In July 2003, John Chipman, a producer for CBC Radio's The Current, travelled to Srebrenica to report on the eighth anniversary of the massacre of 8,000 Bosnian Muslims by Bosnian Serbs.

Serb forces attacked Srebrenica in early July 1995. By July 12, Muslim women and children were being bused to Muslim territory. Men between the ages of 12 and 77 were detained for questioning.

By July 16, reports of the massacre of Muslim men began to leak out, as Muslim soldiers who managed to get out of Srebrenica started arriving in Muslim-held territory.





Hasan Nuhanovic and wife
Hasan Nuhanovic knows the mountains towering over Srebrenica well.

For three years, they were his second home.

During the war in Bosnia, he worked for United Nations peacekeepers as a translator and a guide. He helped soldiers navigate the terrain, pointing out the Serb artillery units perched atop the nearby hills.

That job saved his life.

When Serb forces overran Srebrenica in the summer of 1995, he was allowed to stay inside the old, sprawling battery factory that the Dutch troops were using as their base.

His family, however, was not allowed to stay. As Nuhanovic watched, his parents and brother were marched out to the compound gate.

Serb soldiers waited just outside.

"I brought my brother [to Srebrenica] to serve him to the Serbs on a plate, says Nuhanovic. I thought I did the best thing at that moment; to bring him to the safest place in the region, which was the Dutch battalion base, not knowing they were going to hand him over to the Serbs. If he had gone to the forests with his friends many of his friends survived. At least he would have had a chance to run and fight for his life.


Srebrenica
It's been almost eight years since the end of the war in Bosnia. For relatives of the victims, the pain lingers. Many are left wondering what happened to their missing loved ones.

Srebrenica knows the pain of unanswered questions. Thousands of Muslim men and boys were slaughtered after Serb forces overran the town. Only now are Srebrenica's victims being identified and given proper burials.

Hasan's search

After the war ended, Nuhanovic searched for his family, driving through the Bosnian countryside, talking to anyone who might know what happened, praying that the stories and the rumours weren't true, that they had somehow escaped the mass executions and the mass graves, that they were alive somewhere in the hills or maybe being held in secret prison camps.

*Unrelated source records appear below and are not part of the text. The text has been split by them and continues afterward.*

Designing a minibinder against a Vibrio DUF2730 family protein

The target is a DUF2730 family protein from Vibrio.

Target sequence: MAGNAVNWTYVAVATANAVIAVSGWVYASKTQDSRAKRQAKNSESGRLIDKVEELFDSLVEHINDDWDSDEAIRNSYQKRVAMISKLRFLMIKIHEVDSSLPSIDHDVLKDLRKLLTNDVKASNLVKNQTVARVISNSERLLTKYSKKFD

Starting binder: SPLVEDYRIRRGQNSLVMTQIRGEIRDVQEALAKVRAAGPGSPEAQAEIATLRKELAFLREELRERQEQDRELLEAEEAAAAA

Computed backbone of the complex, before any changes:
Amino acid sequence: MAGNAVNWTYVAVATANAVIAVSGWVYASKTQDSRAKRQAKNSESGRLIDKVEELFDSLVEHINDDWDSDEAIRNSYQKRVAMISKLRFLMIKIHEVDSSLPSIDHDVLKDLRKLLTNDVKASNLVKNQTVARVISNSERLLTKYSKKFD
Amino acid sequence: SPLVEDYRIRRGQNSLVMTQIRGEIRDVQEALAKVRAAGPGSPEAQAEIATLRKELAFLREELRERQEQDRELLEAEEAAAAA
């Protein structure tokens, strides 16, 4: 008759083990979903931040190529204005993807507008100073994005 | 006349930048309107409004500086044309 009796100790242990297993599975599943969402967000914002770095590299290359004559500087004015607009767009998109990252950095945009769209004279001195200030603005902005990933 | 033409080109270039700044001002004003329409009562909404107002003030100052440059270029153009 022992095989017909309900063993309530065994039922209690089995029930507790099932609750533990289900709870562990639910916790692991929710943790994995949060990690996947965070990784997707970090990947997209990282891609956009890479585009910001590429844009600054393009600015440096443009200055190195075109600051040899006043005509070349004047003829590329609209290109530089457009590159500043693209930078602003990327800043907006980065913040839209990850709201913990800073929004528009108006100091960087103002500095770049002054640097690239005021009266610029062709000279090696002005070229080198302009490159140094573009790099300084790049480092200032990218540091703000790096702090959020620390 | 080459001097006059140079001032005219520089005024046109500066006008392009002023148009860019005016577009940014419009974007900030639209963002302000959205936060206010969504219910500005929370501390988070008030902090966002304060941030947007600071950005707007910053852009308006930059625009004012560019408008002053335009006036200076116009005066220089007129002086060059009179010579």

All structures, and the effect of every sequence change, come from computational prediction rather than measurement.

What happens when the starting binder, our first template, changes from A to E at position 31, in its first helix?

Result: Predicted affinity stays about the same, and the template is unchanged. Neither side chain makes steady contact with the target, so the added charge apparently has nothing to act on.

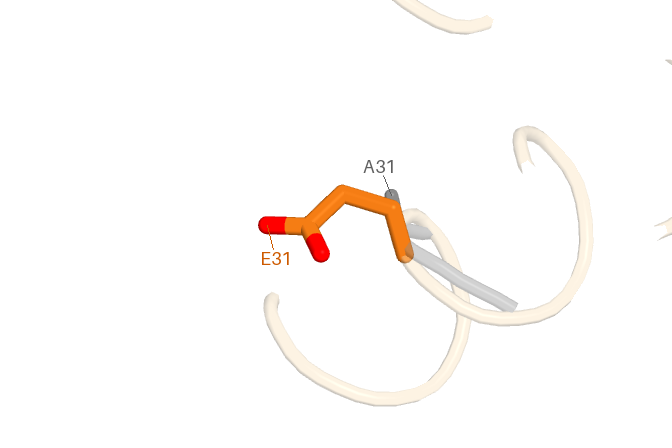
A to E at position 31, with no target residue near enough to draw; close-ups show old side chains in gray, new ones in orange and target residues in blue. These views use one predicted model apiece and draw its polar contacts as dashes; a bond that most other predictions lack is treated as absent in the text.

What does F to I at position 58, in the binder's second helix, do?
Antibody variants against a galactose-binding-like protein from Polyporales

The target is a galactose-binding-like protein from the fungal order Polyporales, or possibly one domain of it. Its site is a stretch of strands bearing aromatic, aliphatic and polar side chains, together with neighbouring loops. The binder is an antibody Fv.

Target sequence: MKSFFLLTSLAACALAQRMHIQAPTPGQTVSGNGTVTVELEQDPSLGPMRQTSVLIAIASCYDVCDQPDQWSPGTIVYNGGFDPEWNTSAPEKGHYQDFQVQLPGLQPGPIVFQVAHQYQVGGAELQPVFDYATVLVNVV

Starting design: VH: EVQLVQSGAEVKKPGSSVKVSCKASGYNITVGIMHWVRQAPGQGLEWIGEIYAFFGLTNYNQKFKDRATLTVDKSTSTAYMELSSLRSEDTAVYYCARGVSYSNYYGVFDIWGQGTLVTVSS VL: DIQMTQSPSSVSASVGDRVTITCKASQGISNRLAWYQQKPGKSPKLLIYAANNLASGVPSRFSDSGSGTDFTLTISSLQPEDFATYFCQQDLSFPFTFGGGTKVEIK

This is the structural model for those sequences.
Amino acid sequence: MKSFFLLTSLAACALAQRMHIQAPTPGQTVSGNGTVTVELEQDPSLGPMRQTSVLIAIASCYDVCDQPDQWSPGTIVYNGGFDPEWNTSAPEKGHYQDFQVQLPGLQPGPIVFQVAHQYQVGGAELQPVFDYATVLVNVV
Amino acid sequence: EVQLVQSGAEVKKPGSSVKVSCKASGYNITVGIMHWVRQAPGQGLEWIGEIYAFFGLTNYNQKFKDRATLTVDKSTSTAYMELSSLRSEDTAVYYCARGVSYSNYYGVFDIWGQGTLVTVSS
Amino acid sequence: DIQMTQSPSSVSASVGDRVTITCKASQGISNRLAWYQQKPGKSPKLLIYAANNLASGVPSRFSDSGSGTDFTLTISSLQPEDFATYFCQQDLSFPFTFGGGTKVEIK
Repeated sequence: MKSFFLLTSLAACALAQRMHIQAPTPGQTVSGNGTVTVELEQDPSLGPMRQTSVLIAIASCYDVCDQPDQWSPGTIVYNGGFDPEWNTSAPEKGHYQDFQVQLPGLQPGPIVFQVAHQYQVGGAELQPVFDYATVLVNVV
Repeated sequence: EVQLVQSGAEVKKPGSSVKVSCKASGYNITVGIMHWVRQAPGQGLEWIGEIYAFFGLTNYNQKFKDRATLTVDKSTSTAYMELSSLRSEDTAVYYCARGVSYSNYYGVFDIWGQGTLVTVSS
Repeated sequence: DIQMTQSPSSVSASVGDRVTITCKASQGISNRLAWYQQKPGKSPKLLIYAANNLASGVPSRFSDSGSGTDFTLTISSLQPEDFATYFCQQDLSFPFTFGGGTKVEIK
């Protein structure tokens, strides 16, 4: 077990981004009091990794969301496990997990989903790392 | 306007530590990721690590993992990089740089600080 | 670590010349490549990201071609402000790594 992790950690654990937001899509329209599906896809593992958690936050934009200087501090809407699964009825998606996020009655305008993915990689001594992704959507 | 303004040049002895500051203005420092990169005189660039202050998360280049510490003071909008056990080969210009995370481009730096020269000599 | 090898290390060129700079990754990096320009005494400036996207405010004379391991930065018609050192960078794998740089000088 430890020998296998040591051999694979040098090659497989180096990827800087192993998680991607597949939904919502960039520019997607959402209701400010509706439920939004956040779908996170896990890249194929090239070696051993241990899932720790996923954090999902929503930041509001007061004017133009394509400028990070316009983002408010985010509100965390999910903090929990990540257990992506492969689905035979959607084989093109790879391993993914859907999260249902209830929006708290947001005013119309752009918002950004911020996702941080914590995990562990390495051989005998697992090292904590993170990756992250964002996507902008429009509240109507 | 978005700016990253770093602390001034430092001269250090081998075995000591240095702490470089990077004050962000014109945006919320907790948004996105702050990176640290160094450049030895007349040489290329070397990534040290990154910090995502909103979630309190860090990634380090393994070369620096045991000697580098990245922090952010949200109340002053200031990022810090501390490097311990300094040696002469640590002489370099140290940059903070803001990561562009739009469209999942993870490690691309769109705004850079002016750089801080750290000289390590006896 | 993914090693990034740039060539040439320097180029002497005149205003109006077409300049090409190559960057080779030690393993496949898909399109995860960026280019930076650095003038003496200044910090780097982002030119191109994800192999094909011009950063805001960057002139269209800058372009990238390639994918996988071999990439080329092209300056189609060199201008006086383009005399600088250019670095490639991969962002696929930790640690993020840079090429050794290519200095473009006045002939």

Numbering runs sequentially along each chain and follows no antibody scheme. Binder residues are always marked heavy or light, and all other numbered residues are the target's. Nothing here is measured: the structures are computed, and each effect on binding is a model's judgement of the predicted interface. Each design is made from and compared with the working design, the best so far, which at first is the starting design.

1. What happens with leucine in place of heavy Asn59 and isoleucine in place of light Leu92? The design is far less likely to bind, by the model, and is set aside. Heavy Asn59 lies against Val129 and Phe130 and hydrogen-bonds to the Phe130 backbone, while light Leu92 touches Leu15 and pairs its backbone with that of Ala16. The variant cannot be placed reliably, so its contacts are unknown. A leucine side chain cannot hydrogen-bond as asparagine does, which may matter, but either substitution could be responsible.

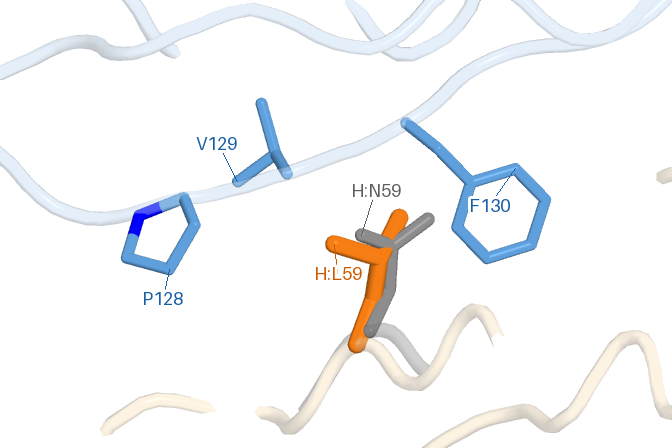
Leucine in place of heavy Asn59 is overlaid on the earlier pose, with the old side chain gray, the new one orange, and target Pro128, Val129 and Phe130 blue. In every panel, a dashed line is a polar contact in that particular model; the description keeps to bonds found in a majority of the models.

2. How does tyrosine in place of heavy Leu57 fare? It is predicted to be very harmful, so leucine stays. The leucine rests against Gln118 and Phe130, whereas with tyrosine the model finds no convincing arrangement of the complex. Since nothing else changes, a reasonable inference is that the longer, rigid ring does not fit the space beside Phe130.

Then, slowly, he learned the truth.

"My brother and father were probably taken to the soccer field in Bratunac, along with 4,000 other men and boys, he says. On the same day, my mother was taken to a prison in my town in Vlasenica. She was actually killed there. I don't want to talk about the details because some of these bastards are still living in that town. Apparently there were six of them. First, they tried to rape my mother. At that time I think she was 48.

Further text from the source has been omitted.